Indeed, there was division on the matter even among House Republicans. On Wednesday, a revolt by party moderates over the job discrimination provisions threatened to derail the faith-based initiative, forcing GOP leaders to postpone the vote for a day.

And in the Senate, where opposition to the measure appears to be stronger, Majority Leader Tom Daschle (D-S.D.) has refused to commit to scheduling debate on the issue before next year.

On Thursday, Daschle expressed strong reservations about aspects of the proposal, notably the right of faith-based organizations to discriminate in employment. "I can't imagine that we could pass any bill that would tolerate slipping back into a level of tolerance that would be unacceptable in today's society," he told reporters.

In addition to making it easier for faith-based charities to compete for government contracts, the bill includes $13.3 billion in tax incentives--down from the $91 billion that Bush sought--to encourage charitable giving by individuals and corporations.

Taxpayers who do not itemize would be able to claim a deduction for charitable donations, an amount scheduled to rise gradually from $25 to $100.
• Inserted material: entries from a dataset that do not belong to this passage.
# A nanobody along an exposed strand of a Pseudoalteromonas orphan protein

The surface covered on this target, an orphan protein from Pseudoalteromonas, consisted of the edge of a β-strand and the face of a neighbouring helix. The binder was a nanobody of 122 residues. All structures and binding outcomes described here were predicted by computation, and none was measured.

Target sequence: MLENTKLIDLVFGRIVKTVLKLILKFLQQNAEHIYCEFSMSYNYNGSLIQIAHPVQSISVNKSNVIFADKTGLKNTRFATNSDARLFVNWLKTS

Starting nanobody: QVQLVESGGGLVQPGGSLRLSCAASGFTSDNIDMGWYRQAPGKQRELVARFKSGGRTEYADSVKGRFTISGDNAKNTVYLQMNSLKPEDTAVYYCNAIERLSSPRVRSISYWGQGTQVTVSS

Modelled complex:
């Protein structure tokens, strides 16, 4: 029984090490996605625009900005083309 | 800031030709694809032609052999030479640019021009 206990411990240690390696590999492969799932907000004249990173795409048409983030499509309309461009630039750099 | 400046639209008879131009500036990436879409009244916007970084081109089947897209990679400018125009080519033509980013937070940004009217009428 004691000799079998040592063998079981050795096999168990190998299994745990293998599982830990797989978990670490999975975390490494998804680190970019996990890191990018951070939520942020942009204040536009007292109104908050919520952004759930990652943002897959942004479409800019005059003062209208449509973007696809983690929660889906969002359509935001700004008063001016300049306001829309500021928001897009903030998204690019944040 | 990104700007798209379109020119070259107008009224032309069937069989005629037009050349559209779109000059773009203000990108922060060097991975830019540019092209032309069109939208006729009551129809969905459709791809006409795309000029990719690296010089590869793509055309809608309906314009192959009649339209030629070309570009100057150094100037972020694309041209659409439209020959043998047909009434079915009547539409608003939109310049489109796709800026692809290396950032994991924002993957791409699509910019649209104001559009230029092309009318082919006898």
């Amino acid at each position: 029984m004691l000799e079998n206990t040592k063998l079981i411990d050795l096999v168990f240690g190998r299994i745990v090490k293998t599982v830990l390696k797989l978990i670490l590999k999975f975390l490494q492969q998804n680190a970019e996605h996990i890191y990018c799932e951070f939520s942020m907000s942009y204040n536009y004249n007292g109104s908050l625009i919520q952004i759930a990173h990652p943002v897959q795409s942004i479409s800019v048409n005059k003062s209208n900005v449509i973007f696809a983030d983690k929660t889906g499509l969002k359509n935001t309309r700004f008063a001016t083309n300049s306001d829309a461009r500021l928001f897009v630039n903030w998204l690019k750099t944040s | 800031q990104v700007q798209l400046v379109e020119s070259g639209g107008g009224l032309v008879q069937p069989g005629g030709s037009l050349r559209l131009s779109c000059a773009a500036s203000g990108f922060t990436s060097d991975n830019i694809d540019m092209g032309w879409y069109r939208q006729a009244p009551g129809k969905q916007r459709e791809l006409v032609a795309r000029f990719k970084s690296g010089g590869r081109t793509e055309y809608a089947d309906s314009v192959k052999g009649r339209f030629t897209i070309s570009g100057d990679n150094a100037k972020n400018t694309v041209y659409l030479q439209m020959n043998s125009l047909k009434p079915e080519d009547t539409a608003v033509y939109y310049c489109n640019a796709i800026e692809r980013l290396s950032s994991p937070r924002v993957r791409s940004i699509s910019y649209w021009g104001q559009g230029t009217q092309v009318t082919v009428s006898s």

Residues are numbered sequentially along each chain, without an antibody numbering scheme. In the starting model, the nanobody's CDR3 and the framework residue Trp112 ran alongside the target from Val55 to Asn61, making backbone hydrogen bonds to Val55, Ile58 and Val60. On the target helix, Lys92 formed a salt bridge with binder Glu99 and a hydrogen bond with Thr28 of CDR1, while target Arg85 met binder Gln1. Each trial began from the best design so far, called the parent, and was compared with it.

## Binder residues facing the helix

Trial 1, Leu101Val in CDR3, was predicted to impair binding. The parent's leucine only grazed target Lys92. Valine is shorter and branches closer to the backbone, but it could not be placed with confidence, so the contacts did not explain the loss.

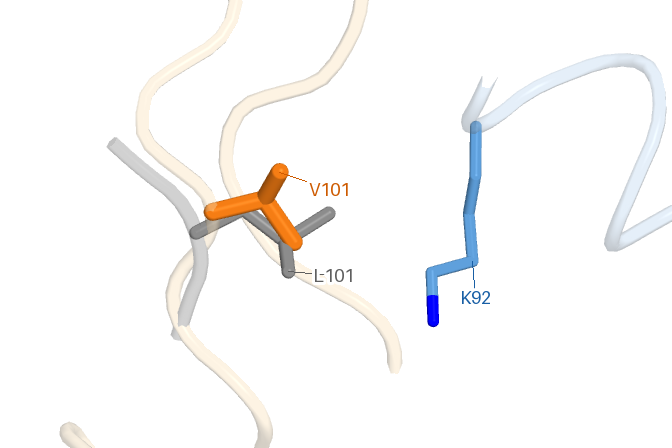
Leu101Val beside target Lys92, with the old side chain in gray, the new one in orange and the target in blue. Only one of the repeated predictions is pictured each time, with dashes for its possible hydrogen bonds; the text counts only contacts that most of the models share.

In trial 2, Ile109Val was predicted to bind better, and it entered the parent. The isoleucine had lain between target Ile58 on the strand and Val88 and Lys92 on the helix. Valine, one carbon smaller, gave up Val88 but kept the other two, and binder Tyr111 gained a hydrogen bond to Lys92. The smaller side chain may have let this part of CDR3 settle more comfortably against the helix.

But the central area of dispute has been job discrimination on the basis of religion--a right held by churches under the Civil Rights Act of 1964. Supporters of the bill argued that it was important for religious organizations to retain such a right because it is a crucial way of preserving a religious group's character.

Wiping out such protections would amount to "an atomic bomb for faith-based organizations," argued Rep. F. James Sensenbrenner Jr. (R-Wis.). "Churches should be allowed to compete for federal social services funds and remain churches while doing so."

But critics were dismayed that the right to discriminate would be preserved by the new legislation, warning that the measure would override antidiscrimination laws passed by at least 12 states and 100 localities.

"We thought this issue was settled in our society," said Rep. Jerrold Nadler (D-N.Y.). Authorizing job discrimination by employers getting public tax dollars, he added, "is very new and very, very wrong."